Choirokoitia

– Khirokitia

Am Hang hoch über dem im Sommer ausgetrockneten Maroniou-Flüsschen wohnten vor 9000 Jahren Menschen in einem aus Stein und Lehm errichteten Dorf. Bis zur Entdeckung von Tenta galten die 60 in Choirokoitia freigelegten Rundhütten (Tholoi) als ältestes Zeugnis menschlicher Behausung auf Zypern. In den besten Zeiten sollen hier 1000 Menschen gelebt haben.

Khirokitia

Inzwischen datieren die Archäologen 17 weitere Fundstellen auf Zypern in die gleiche Kulturstufe. Woher die Steinzeitmenschen kamen, weiß niemand zu sagen. Sie lebten von Fischfang und der Jagd, hielten Schweine, Ziegen, Schafe und bauten Getreide und Hülsenfrüchte an. Töpfern konnten die damaligen Bewohner noch nicht, sie unterhielten jedoch „Handelsbeziehungen“ zu Kleinasien – ihre wertvollen Speerspitzen und andere Werkzeuge waren aus Obsidian, einem scharfkantigen, glasähnlichen Lavastein, der auf Zypern nicht vorkommt. Die Toten begruben sie unter den Häusern. Bei Ausgrabungsarbeiten fand man die Skelette mit großen Steinen beschwert, was die Theorie nährte, die Jungsteinzeitler hätten sich so vor der Wiederkehr der Untoten schützen wollen.

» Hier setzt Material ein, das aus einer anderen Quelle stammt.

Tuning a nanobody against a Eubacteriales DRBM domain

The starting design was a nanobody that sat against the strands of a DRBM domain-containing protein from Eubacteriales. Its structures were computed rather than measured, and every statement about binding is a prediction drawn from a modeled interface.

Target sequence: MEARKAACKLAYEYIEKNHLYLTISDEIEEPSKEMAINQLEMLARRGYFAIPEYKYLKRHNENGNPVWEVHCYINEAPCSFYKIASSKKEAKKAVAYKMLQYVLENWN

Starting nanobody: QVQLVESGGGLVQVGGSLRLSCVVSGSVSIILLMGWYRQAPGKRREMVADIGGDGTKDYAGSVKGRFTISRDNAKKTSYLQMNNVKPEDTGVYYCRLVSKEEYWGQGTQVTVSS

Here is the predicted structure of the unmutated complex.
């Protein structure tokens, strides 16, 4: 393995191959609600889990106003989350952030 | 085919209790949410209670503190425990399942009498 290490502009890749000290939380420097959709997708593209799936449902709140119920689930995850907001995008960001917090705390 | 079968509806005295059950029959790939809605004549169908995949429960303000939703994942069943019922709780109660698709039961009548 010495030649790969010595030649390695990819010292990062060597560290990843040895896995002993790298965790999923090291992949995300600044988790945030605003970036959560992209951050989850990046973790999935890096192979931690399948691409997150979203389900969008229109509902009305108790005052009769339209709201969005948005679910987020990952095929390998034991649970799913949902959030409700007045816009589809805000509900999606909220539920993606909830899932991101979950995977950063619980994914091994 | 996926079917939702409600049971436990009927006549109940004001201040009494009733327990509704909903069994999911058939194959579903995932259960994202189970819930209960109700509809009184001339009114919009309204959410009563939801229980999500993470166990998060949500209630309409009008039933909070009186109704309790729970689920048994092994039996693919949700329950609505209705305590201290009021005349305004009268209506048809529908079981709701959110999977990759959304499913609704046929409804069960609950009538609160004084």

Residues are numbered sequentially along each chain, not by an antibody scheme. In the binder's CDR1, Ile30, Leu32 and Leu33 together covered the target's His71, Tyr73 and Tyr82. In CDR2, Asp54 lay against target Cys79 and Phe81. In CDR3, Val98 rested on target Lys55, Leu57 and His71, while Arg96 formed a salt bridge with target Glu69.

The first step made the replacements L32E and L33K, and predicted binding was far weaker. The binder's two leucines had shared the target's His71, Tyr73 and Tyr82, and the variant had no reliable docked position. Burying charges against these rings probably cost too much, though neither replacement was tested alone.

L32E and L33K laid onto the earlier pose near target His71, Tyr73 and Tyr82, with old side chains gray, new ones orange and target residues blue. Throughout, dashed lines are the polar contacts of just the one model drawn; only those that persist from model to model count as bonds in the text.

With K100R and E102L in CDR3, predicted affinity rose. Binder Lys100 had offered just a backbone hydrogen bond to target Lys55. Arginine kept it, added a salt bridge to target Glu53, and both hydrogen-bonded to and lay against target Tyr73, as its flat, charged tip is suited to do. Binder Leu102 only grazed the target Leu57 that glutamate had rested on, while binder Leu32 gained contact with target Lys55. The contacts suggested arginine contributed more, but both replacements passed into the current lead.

In einem großen Tholos nahe dem Eingang zur Grabung sind zwei Pfeiler zu erkennen, die vielleicht eine Zwischendecke in Form einer hölzernen Plattform trugen. Das gleiche Haus scheint von einem überdachten Rundgang umgeben gewesen zu sein. Die Hütten hatten einen Durchmesser von bis zu 10 m. Eine allerdings umstrittene Rekonstruktion befindet sich im Saal 1 des Nationalmuseums, wo auch die Kleinfunde der Grabung ausgestellt sind.

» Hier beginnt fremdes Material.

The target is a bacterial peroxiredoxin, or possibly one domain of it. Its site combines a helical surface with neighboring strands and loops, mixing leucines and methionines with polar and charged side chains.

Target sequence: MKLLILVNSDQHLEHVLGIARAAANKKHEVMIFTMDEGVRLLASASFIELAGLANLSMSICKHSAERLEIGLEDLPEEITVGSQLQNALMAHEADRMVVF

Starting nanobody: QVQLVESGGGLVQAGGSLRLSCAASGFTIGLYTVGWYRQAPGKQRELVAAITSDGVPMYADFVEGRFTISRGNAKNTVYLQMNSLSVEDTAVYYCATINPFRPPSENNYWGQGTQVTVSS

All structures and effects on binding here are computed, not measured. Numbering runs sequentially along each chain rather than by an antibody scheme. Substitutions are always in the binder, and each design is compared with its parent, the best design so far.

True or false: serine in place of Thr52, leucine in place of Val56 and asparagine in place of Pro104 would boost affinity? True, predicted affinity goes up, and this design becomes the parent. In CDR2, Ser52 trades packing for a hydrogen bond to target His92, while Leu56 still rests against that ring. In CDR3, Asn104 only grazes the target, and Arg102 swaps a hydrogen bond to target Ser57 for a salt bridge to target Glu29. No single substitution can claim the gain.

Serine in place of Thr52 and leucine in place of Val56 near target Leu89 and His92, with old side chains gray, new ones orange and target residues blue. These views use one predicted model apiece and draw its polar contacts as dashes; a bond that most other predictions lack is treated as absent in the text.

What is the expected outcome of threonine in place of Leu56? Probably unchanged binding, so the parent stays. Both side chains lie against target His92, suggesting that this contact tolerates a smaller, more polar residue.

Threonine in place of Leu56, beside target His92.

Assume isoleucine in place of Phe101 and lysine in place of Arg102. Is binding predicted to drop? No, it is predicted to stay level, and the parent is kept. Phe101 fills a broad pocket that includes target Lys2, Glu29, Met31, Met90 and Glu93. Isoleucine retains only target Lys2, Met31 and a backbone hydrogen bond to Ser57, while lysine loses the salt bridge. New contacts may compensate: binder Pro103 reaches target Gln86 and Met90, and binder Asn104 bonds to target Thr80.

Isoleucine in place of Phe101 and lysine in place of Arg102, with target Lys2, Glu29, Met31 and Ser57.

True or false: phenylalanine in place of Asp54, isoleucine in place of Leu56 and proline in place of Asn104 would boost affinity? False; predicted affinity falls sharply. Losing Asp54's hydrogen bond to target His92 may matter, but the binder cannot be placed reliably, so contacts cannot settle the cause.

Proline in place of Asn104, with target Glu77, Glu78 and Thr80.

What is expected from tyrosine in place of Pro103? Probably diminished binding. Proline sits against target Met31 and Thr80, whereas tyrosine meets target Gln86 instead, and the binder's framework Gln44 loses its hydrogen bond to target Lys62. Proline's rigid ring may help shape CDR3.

Mitten durch die Siedlung zieht sich eine breite Mauer, über deren Funktion die Wissenschaftler noch rätseln. Die einen deuten sie als Verteidigungswall aus einer Phase, da das Dorf noch kleiner und nur auf einer Seite der Mauer angelegt war, andere betrachten sie einfach als Dorfweg, der im Lauf der Jahre mit Schottersteinen erhöht wurde, um mit dem wachsenden Siedlungsniveau Schritt zu halten. Dem ungeschulten Auge fällt es schwer, einen Zusammenhang in die vielen, scheinbar regellos durcheinander laufenden Grundmauern zu bringen. Mehrere Siedlungshorizonte, die zeitlich Jahrhunderte voneinander entfernt sin, liegen direkt übereinander. Zwischen 5500 und 4500 v. Chr. scheint der Ort ganz verlassen gewesen zu sein. Die neuen Siedler waren technologisch einen guten Schritt weiter und gebrauchten mit Wellenmustern verzierte Keramikgefäße.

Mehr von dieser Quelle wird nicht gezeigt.